10) Und jetzt geh! Ich sende dich zum Pharao. Führe mein Volk, die Israeliten, aus Ägypten heraus!


ANSPRACHE

Niemand kann das Leben eines Menschen würdigen.
Nur Gott allein.
Wir können uns nur erinnern an einen lieben Menschen, der mit uns gelebt hat und in unserer Mitte gestorben ist.
Es war ein langes, schweres Sterben nach einem langen, schweren Leben. Tief im Innern der Wunsch zu leben, alle Mühen der Auswanderung zu überstehen
irgendwann doch noch einmal in ein Land zu kommen,
wo er mit der Familie vereint ist, und wo er dann in Frieden sterben kann. So war es auch sein großer Wunsch, seine Kinder in den USA noch einmal zu sehen, vor allem seinen ältesten Sohn.

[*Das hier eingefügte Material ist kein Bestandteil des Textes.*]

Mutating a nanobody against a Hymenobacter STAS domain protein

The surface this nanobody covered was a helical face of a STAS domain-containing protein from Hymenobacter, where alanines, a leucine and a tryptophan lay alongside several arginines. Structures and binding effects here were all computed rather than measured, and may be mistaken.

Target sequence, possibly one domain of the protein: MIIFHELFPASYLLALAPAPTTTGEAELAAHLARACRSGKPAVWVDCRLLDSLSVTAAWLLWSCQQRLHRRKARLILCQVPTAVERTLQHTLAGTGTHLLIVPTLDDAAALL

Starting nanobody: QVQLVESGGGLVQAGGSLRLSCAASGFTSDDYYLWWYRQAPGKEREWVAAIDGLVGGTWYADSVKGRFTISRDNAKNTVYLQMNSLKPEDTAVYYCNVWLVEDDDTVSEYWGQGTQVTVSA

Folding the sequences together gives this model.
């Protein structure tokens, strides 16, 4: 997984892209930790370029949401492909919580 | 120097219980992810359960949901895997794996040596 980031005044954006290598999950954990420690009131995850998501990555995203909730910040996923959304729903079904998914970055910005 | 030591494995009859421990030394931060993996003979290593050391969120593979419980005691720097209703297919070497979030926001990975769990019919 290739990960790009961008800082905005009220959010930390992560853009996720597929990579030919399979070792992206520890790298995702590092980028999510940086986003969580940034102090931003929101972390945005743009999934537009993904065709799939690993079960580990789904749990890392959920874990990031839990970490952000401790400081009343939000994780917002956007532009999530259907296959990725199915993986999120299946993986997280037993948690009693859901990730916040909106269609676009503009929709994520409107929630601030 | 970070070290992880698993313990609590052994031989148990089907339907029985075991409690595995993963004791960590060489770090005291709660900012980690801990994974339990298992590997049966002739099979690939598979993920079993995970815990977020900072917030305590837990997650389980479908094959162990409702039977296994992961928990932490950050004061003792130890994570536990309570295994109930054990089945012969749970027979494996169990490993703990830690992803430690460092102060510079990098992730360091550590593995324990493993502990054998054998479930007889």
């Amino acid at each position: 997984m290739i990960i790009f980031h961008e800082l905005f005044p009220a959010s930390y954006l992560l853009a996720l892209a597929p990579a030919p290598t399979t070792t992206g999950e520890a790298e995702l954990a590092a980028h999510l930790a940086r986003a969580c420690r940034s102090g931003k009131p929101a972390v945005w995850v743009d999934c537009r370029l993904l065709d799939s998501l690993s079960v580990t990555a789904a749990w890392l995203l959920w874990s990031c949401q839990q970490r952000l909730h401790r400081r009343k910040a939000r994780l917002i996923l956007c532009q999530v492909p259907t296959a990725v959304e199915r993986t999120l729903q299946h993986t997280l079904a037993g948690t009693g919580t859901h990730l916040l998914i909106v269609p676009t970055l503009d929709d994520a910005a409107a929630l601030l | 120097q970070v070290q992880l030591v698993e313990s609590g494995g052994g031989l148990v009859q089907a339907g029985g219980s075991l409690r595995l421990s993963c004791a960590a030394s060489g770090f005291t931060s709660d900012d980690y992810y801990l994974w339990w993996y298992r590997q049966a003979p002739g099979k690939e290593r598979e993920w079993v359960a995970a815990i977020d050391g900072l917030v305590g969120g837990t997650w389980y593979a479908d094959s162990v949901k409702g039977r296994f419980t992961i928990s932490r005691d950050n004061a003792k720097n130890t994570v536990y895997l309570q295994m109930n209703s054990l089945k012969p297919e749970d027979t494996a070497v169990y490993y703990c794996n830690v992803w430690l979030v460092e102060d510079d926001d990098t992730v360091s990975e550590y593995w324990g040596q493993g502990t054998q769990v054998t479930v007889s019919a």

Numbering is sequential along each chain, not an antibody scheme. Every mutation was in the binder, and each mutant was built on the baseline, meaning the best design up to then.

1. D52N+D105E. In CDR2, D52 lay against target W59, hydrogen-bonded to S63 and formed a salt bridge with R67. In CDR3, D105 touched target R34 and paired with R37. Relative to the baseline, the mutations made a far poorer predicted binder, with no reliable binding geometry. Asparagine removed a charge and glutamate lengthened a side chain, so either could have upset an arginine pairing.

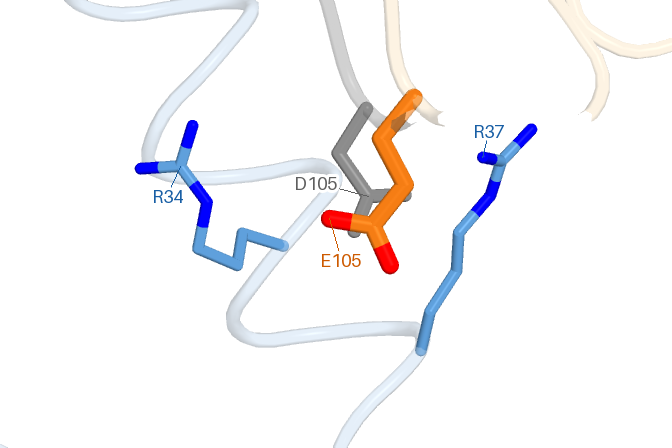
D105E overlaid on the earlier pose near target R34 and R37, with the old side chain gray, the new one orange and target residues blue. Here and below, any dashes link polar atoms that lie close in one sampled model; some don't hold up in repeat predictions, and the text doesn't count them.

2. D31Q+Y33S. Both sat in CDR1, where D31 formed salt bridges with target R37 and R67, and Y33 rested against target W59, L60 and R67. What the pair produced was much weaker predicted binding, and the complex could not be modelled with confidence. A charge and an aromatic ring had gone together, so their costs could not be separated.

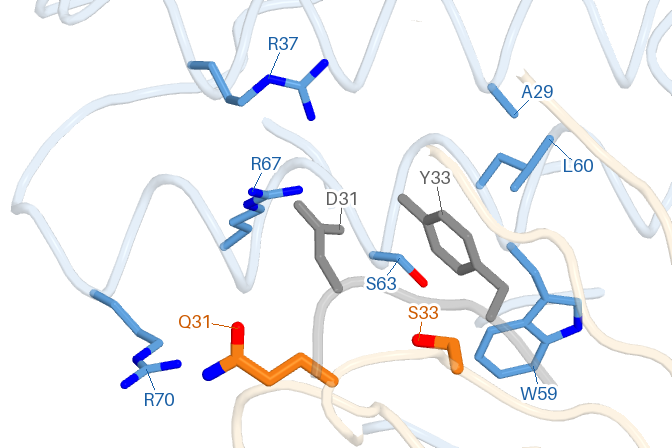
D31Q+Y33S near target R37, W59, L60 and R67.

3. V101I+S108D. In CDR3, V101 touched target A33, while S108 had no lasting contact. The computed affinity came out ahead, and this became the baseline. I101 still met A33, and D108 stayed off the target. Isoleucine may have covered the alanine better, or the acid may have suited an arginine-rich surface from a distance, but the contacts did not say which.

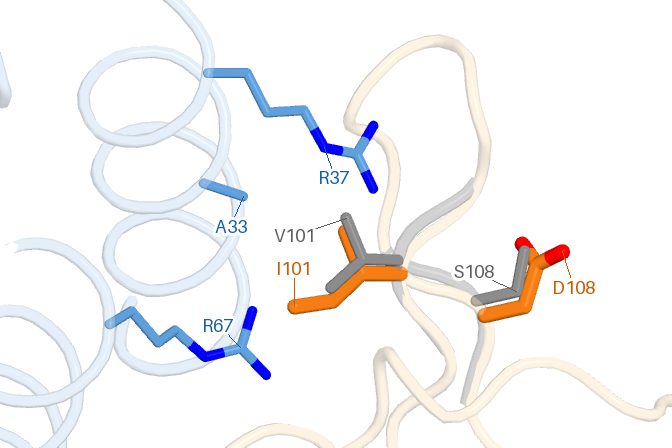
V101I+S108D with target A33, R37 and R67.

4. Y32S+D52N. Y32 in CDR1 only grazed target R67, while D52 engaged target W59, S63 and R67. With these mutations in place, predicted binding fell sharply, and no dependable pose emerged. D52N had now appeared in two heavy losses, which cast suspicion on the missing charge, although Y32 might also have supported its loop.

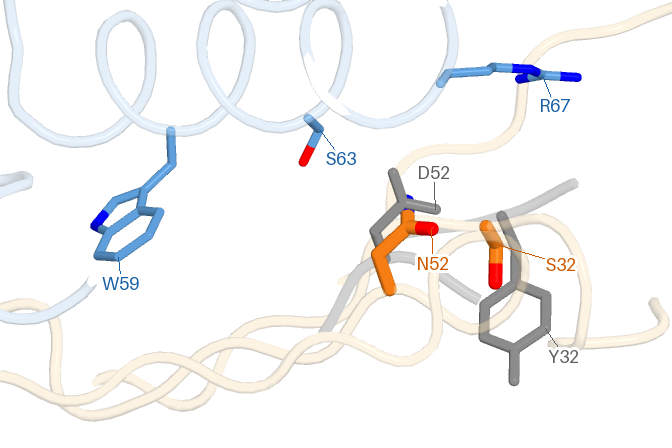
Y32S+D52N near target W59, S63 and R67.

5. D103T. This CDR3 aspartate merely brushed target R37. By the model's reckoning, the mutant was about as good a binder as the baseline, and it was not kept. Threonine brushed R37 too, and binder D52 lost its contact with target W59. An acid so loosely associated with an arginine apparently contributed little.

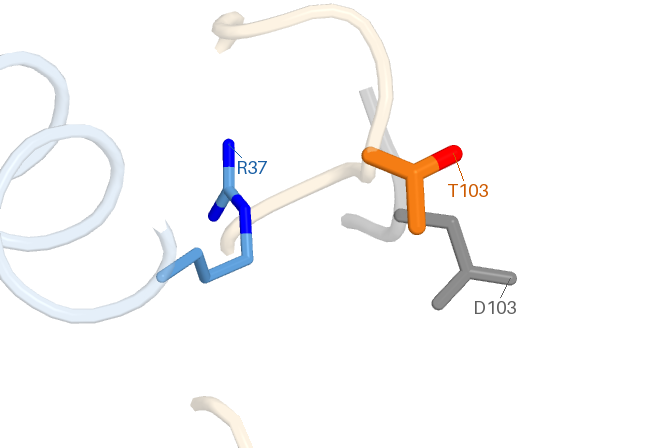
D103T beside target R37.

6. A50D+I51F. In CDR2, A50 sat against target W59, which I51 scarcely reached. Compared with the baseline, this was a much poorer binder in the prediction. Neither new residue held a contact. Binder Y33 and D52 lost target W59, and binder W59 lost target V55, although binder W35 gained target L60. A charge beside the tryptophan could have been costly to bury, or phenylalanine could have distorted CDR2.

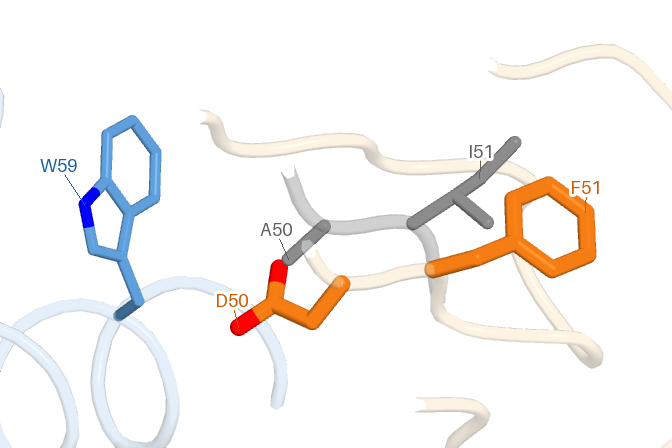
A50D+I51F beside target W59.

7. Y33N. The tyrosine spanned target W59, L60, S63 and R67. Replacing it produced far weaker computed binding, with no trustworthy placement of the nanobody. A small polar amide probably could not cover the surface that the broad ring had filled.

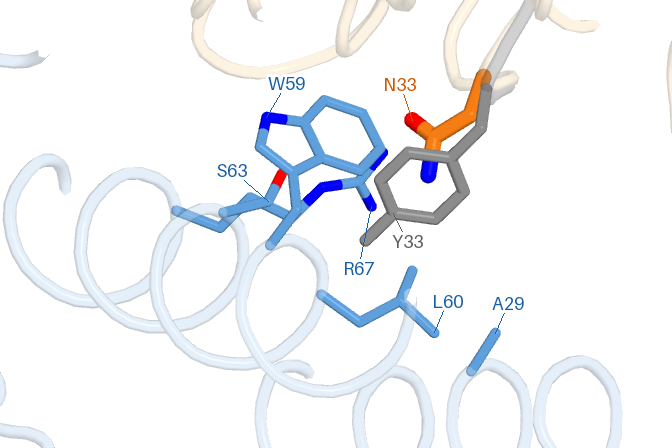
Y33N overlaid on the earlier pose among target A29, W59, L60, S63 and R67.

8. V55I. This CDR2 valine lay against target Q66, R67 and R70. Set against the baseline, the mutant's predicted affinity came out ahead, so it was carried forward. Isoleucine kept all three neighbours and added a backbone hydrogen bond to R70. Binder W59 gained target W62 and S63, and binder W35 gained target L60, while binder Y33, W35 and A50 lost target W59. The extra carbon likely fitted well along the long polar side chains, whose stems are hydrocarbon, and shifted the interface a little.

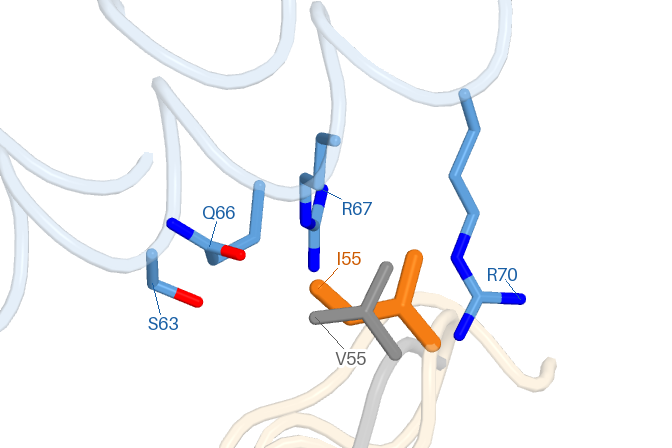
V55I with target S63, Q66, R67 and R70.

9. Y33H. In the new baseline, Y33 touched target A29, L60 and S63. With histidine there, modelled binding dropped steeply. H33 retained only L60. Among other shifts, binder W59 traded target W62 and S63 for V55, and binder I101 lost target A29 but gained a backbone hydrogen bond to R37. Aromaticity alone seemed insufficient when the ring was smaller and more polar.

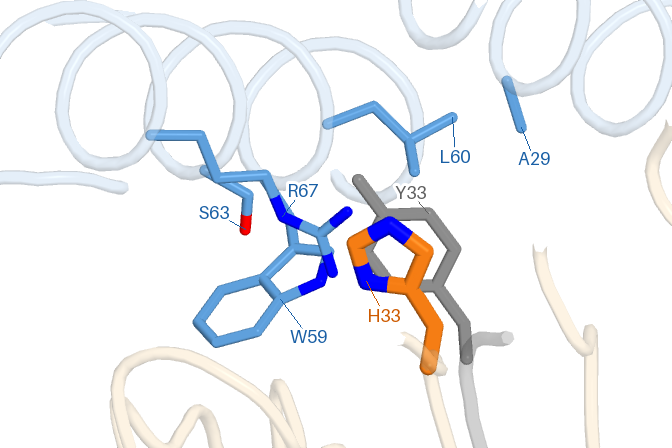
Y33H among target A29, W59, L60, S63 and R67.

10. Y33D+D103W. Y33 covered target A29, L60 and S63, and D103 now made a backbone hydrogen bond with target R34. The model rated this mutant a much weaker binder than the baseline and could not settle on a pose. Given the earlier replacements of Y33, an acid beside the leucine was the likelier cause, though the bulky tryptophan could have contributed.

Für uns ist es das schwere Schicksal eines Menschen, der seine Heimat aufgeben muss, um noch einmal Freiheit und Frieden zu erleben.
Dort weggehen, wo er mit der Familie und seinen fünf Kindern über Jahrzehnte, ja ein ganzes Leben gelebt und gearbeitet hat. Und dann hier leben zu müssen wie in einem Wartesaal.
Seine Frau, seine Tochter Yolanda und Sohn Gallust hier, zwei seiner Kinder in den USA und eine Tochter befindet sich noch im Iran.
Die Tränen, die er weinte, wenn ich ihn besuchte, waren für mich der Ausdruck all seiner Not und dann seiner Schwäche.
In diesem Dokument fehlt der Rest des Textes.